Se
trata de Citgo, empresa gasolinera. Es propietaria de seis mil estaciones de
servicio y tres refinerías —en Illinois, Texas y Luisiana— y da empleo a cuatro
mil personas. Las refinerías son de alta tecnología, de las pocas con capacidad
para procesar crudos pesados.
Es una empresa importante, parte del paisaje
carretero de toda la costa Este del país. Ello incluye el legendario Fenway
Park, hogar de los Red Sox de Boston, donde no hay home run que no esté ligado
a Citgo, allí desde 1965 gracias a un gigantesco aviso publicitario detrás de
las gradas.

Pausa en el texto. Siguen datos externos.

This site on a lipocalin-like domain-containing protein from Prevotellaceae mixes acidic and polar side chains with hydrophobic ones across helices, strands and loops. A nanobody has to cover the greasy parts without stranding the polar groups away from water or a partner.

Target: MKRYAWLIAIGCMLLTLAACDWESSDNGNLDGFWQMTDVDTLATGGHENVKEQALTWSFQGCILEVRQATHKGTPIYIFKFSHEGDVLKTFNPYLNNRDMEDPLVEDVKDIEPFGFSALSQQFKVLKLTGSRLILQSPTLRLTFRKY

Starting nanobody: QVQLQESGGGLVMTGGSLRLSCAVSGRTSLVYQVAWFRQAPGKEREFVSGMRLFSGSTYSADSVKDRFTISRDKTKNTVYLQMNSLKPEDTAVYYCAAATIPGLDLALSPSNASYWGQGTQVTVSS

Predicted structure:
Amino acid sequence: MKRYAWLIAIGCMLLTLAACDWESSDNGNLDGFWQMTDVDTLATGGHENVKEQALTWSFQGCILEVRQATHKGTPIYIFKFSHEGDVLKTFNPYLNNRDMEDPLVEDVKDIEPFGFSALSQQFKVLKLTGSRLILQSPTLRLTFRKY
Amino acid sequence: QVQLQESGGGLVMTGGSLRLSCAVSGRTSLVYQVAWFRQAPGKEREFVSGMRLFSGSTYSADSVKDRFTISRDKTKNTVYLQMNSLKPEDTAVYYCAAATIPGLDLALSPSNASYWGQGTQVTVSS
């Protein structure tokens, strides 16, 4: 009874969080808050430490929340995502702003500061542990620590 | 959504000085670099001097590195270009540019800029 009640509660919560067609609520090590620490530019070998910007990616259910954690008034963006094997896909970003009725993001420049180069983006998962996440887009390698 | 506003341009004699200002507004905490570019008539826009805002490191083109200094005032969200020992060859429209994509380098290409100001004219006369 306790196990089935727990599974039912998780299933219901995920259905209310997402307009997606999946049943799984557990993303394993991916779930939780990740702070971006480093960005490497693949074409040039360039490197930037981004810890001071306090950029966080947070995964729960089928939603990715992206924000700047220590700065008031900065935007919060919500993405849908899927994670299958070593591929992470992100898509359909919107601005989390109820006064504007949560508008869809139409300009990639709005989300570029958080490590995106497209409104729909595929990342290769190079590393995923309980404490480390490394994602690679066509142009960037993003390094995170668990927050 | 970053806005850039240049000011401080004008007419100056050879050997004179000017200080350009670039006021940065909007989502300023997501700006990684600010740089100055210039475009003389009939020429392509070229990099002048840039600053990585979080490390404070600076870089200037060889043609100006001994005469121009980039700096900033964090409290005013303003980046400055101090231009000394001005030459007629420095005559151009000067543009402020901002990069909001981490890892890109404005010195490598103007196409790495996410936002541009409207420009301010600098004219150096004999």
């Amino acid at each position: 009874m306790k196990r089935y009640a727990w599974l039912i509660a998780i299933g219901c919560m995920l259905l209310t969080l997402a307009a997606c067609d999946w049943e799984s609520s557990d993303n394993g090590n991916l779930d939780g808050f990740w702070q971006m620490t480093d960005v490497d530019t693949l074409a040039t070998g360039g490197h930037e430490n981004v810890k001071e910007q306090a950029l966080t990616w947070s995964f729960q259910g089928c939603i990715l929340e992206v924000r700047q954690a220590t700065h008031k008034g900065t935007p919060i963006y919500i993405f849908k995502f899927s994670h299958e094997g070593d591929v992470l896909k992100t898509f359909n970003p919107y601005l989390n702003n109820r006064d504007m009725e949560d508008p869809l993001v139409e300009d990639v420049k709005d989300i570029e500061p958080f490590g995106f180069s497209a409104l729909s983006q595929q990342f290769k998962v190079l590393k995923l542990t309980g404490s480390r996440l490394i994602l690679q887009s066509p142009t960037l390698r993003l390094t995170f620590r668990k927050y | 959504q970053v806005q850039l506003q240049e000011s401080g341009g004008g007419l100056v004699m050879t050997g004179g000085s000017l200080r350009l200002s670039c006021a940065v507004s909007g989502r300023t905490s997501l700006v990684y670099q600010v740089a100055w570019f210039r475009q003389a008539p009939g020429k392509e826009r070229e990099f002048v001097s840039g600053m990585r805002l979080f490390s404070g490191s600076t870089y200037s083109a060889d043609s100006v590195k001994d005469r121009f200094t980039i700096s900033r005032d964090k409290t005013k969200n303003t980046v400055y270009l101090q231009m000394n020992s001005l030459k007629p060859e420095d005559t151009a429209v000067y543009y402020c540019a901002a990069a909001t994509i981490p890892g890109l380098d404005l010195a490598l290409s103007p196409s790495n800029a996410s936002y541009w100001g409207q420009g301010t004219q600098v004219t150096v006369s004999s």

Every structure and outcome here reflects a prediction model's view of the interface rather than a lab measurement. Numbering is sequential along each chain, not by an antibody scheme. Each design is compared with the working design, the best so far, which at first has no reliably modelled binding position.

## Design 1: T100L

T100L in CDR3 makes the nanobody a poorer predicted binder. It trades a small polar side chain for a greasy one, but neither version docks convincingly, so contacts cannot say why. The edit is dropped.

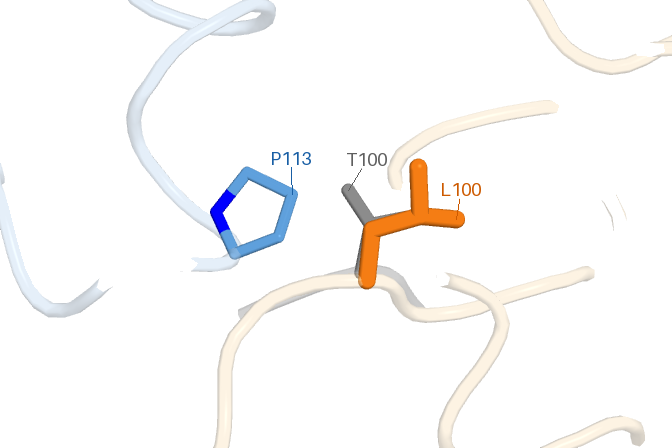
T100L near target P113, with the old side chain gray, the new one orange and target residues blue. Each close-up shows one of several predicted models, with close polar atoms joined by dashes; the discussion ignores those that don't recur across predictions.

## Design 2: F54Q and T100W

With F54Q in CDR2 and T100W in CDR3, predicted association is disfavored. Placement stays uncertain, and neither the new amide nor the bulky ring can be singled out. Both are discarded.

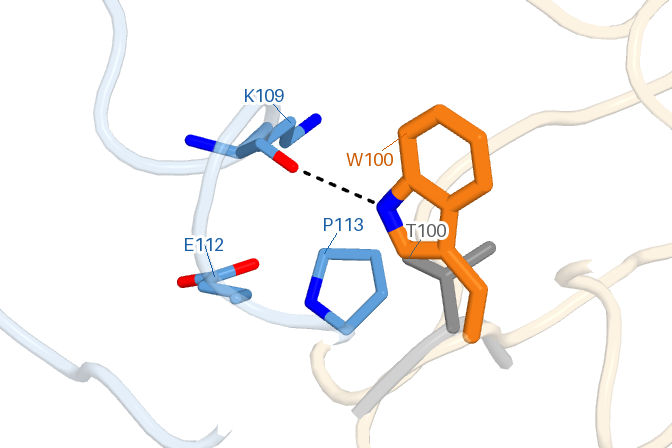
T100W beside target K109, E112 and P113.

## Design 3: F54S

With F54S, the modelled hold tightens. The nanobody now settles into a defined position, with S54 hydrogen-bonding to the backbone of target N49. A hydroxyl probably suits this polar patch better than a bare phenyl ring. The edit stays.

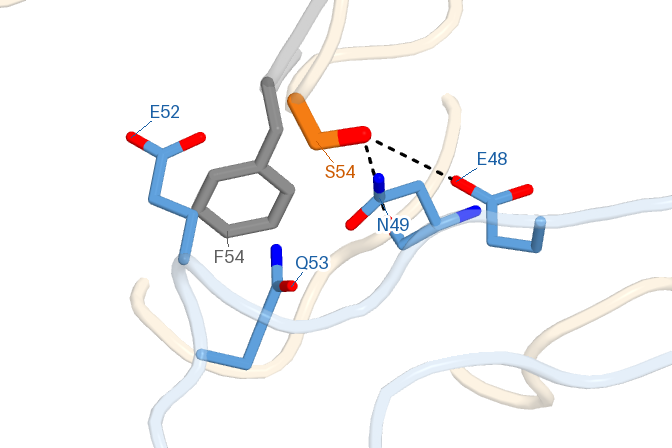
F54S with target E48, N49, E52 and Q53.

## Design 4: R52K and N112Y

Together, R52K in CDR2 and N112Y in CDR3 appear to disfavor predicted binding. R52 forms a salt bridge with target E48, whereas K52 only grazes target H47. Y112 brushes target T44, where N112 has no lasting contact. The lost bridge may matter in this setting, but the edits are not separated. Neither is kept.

Esa presencia le ha permitido a la gasolinera ingresar en el propio
corazón de los fanáticos bostonianos, tanto que han llegado a protestar cada
vez que se intentó remover el cartel del lugar.
Una
de esas ocasiones fue en 2006, luego que Hugo Chávez se refiriera a George W.
Bush como “el diablo”. Es que el dueño de Citgo es PDVSA, la compañía estatal
de petróleos venezolanos, y en aquella ocasión un concejal municipal propuso
reparar el orgullo de su presidente reemplazando el anuncio por la bandera de
Estados Unidos. Los fanáticos estuvieron del lado de su memoria deportiva —es
decir, del lado de Citgo— y allí sigue hoy, sin bandera alguna.
Venezuela
está hoy a punto de perder tan extraordinario recurso comercial, y no por culpa
de Boston sino porque Citgo está en venta. No es la primera vez que el tema
aparece en la agenda. De hecho, la empresa ya había vendido dos refinerías y
tres oleoductos en el pasado. Chávez mismo solía quejarse de Citgo con
frecuencia e indicaba que se la sacaría de encima. Ahora, sin embargo, es más
que retórica. La crisis de las finanzas públicas ha llegado a niveles sin
precedentes, y el gobierno parece haber formalizado un acuerdo con el banco de
inversión Lazard para que se haga cargo de las negociaciones de venta de la
totalidad de la firma.
La
racionalidad de esta decisión no sería inconsistente con tantos otros errores
de política económica acumulados durante quince años, pero este caso supera
todo lo anterior. Cuesta pensar que un país petrolero renuncie voluntariamente
a la ventaja comparativa otorgada por la integración vertical de su activo.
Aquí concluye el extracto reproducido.